今朝は新聞休刊日なので、昨日のコラムを見てみましょう。
朝日新聞
・ 望遠鏡の中の火星は色あいが変わるため、そこには季節があり、カビやコケが反応しているとも考えられた。生き物への期待が膨らんだのは1965年、マリナー4号が初接近した時だ
▼米航空宇宙局(NASA)の研究所に留学していた大島泰郎(たいろう)さんは興奮した。「地球外生命の姿を見る最初の人類になる」と。しかし届いた画像は隕石(いんせき)の衝突跡で荒涼とし、皆を落胆させた。

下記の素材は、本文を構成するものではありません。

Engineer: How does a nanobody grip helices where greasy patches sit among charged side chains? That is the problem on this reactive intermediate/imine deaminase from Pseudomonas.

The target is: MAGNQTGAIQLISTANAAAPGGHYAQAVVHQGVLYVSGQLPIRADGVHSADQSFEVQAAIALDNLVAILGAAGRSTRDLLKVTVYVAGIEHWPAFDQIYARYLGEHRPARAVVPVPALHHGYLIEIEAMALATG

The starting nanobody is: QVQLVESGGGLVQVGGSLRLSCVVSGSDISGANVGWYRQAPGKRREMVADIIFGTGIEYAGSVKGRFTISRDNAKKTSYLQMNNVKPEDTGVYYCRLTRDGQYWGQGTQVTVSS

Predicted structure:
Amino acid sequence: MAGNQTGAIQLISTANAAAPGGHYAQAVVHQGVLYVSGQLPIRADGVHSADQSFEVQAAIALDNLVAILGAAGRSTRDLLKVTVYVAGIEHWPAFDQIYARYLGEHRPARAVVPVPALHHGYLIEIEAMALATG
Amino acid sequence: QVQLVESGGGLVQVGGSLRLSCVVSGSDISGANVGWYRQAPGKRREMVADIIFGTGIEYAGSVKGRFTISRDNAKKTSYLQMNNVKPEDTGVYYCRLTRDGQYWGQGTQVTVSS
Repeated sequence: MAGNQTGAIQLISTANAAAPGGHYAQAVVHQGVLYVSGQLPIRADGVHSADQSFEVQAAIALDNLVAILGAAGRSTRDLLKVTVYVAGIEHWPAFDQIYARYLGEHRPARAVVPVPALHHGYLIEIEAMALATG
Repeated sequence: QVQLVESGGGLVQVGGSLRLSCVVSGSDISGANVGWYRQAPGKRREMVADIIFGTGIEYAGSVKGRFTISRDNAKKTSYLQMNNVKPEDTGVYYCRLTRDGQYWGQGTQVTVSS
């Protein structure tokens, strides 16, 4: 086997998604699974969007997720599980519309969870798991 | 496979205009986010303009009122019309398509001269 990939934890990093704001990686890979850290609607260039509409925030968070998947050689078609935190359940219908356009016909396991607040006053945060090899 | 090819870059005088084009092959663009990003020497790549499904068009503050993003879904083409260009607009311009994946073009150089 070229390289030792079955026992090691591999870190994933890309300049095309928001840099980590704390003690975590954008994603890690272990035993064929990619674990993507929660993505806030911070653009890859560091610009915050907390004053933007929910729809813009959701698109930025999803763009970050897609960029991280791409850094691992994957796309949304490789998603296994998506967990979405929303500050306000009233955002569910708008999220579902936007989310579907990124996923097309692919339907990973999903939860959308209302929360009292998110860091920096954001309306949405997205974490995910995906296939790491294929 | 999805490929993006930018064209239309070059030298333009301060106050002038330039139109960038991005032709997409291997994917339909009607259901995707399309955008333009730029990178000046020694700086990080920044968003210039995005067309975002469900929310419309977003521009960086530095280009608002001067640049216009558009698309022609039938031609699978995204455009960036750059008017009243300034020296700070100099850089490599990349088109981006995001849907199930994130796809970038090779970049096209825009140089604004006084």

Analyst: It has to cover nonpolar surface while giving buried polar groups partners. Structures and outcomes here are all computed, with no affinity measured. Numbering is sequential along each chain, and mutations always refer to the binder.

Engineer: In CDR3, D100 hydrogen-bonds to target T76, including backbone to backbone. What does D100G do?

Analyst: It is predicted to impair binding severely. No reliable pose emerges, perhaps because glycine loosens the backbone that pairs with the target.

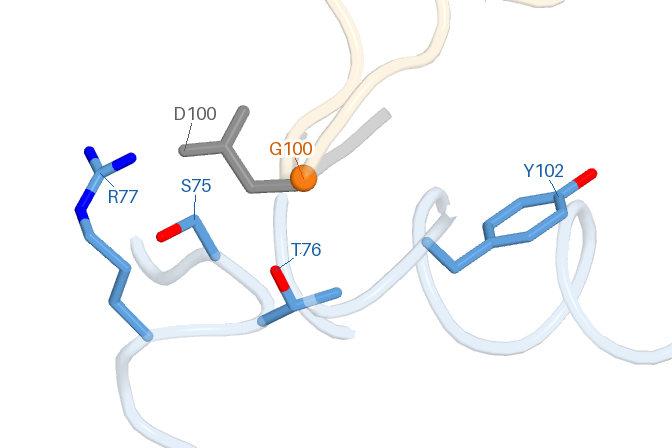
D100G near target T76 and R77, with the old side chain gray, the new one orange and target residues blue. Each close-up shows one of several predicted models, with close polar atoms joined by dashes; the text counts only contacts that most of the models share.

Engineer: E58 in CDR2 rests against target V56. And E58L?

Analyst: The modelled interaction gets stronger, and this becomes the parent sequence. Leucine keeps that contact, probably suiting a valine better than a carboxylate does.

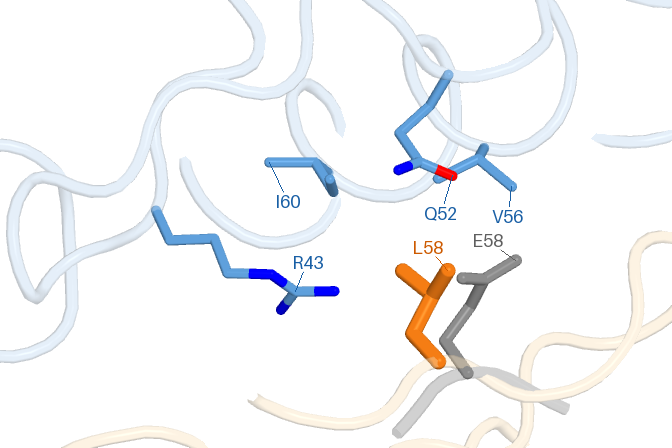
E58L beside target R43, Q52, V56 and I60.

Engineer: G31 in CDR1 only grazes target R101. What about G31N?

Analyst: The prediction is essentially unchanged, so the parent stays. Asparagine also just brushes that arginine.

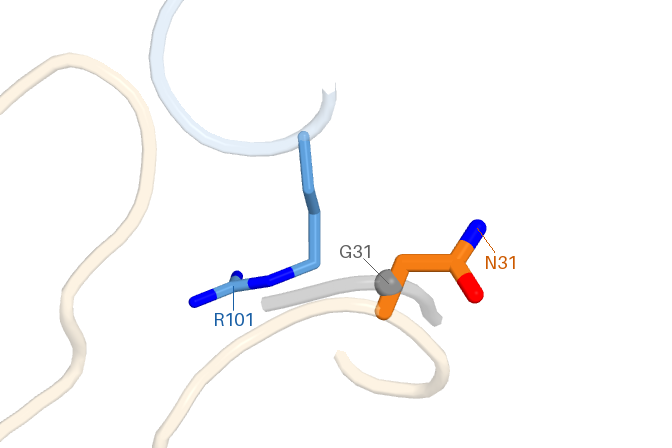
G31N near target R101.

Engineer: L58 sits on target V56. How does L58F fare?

大島さんは、手違いで月の写真が出たかと目を疑ったそうだ(『火星に生命はいるか』岩波書店)
▼赤い荒野に「命の痕跡」を追う旅は続く。夏に火星に降りた米探査機キュリオシティが、名に恥じぬ、好奇心をそそる仕事を重ねている。土はハワイの玄武岩に似ると突き止め、水が運んだらしい丸い石も見つけた
▼かつては海や川に恵まれ、命を保てる環境があったのではないか。六つの車輪による放浪はカメの歩みながら、一歩一歩が未知との遭遇になる
▼タコ似の火星人は望めないが、「命のかたち」は地球でさえ私たちの想像を絶する。例えばコケなどに棲(す)む緩歩(かんぽ)動物(クマムシ)は、ひどい乾燥、数百度の温度変化、真空、強い放射線に耐え、宇宙空間にさらされても生き延びるとされる。火星に出没した生命も「常識外れ」に違いない
▼マリナーが鳥の目なら、今度は虫の目。まさに緩歩ではい回り、動くものがいたという動かぬ証拠をつかんでほしい。孤独な訪問者による「孤独にあらず」の知らせは、人類を少しばかり謙虚にするように思う。
毎日新聞
・ 「海に降る雪」と聞けばロマンチックだが、その正体はプランクトンだ。動植物プランクトンが死ぬと粒状になり、ふわふわと海中を舞う。半世紀前、北大の潜水艇「くろしお号」に乗った科学者が「マリンスノー」と名づけた。神秘的な光景に殺風景(さっぷうけい)な名前は似合わないと感じたらしい
▲海中には他にもさまざまな浮遊物がある。変わったところではオタマボヤの「衣」。動物プランクトンのオタマボヤは餌をこし取るためゼラチン質の衣をまとっている。これが目詰まりしやすく日に何度も着替えるので、「脱ぎ捨てた衣」が海中にたくさん漂っているというのだ
▲想像するとおかしいが、ウナギ研究者にとっては笑い事ではない。ニホンウナギは日本から2000キロ離れたマリアナ海溝付近で産卵する。そこでかえった幼生はいったい何を食べて育つのか。マリンスノーか、オタマボヤの衣か、ごく小さなクラゲか。仮説が林立し、決め手に欠けていたからだ
▲最近、海洋研究開発機構と東大のチームが出した答えは「マリンスノー」。食物連鎖に注目した分析方法を使った。謎に包まれていたニホンウナギの生活史の輪を完成に近づける成果だ
▲謎解きは単なる研究者の酔狂ではない。ウナギの完全養殖の鍵も握る。実験室では人工授精した卵からウナギをふ化させ育てることに成功しているが、成長が遅い。餌を改良すれば産業化に一歩近づくと期待される
▲ここ数年、ニホンウナギは激減し、絶滅危惧種に指定されかねない。天然ウナギの食にも異変が起きているのか。マリアナ海溝に降る雪の研究を養殖だけでなくウナギ保護にもつなげたい。
日本経済新聞
・ ロムニー候補のTシャツは2枚15ドルで、最後のたたき売り。オバマ大統領の方は2枚で20ドル。勝者と敗者で5ドルの差がついた。顔写真や星条旗をプリントした選挙戦のTシャツが、土産物屋に山積みになっている。ワシントンの友人から、そんな選挙後の風景を聞いた。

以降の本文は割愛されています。